Letting Go Of Bad Habits & Selfish People
I lead a very purposeful life. And I know that my time on Earth is not only precious, but very limited, which is why I have been very selective with who I spend my time with.
If I get one bad vibe, I’m out. I’m a virgo to the core, so I know just when something and someone is not good to me. It’s mostly because I overanalyse and overthink every situation.
And because I overanalyse everything, I spend a lot of time mulling over people’s temperaments and their overall vibe. If I sense that a person is going to hurt me, I run for the hills.

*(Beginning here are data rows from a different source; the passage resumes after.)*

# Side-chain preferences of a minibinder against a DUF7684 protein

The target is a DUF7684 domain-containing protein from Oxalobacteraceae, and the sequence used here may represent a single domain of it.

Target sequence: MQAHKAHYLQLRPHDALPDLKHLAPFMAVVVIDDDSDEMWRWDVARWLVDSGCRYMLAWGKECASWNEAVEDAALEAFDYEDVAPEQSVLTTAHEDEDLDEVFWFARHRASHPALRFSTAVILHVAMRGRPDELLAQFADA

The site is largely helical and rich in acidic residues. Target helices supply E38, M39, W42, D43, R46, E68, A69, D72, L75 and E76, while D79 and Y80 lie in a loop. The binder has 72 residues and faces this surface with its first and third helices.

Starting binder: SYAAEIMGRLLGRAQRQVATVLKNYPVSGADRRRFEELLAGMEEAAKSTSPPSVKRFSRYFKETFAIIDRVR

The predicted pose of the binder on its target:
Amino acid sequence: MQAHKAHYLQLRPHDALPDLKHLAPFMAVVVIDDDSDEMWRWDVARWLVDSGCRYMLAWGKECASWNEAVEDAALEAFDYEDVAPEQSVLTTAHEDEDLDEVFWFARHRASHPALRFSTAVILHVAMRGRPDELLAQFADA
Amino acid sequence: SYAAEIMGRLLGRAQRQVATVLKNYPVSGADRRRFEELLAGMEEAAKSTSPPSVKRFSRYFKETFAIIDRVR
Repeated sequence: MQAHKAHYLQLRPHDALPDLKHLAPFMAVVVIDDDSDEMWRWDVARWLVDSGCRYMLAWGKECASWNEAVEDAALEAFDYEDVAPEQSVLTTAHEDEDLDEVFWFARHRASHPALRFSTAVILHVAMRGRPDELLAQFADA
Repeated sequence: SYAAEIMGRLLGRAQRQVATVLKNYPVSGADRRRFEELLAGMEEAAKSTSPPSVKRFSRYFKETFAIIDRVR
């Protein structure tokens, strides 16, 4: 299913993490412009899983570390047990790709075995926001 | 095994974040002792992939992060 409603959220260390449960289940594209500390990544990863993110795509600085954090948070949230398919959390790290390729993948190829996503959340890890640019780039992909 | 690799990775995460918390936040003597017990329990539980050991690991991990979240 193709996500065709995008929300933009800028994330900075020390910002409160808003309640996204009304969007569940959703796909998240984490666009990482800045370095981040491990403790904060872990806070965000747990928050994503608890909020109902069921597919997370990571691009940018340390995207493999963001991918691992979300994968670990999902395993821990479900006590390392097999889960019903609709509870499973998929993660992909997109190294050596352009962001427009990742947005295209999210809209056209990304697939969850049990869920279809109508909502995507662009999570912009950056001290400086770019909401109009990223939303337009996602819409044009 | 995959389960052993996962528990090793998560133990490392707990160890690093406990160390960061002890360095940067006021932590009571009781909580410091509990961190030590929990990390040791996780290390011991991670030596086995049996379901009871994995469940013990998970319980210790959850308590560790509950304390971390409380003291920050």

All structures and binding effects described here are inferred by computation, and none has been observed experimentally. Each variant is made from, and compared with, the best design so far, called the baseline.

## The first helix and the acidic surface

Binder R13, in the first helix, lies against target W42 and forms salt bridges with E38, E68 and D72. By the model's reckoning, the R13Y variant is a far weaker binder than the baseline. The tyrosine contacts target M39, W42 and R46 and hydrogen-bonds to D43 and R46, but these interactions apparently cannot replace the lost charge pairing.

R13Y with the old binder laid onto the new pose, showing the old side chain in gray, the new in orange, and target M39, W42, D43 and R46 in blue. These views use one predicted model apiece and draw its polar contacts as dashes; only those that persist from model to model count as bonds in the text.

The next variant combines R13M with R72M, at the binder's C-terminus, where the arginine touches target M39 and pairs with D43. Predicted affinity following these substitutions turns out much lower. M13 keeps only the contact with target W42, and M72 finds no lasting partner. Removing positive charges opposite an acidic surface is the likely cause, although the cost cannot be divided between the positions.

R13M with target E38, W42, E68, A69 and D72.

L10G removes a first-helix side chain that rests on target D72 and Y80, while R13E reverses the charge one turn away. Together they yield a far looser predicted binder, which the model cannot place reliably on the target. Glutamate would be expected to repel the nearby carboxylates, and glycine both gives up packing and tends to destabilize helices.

I have never had an issue disconnecting from someone who I deem to be selfish. I am selfless. Hence, the intro to this blog post. So, I have made a career out of putting people first. Being their biggest supporter. Their cheerleader. Their whatever-the-hell-they-need-from-me-go-to-person. Yup, all of that.
But, I have found that there are people who I’d go to the end of the Earth for who wouldn’t go to the next room for me. And for a long time, I ignored it. Kept on being supportive and doing whatever they need. In recent weeks, all of that stopped.
A part of committing to myself more means that I’ve got to let some people go. I’ll always love them, but I can’t and won’t allow myself to expend energy on individuals who are not equally as supportive.
We are only in the second month of 2021, but I remain optimistic of what this year has in store. And I know that better myself, my spirit and my mind will play a huge role in that.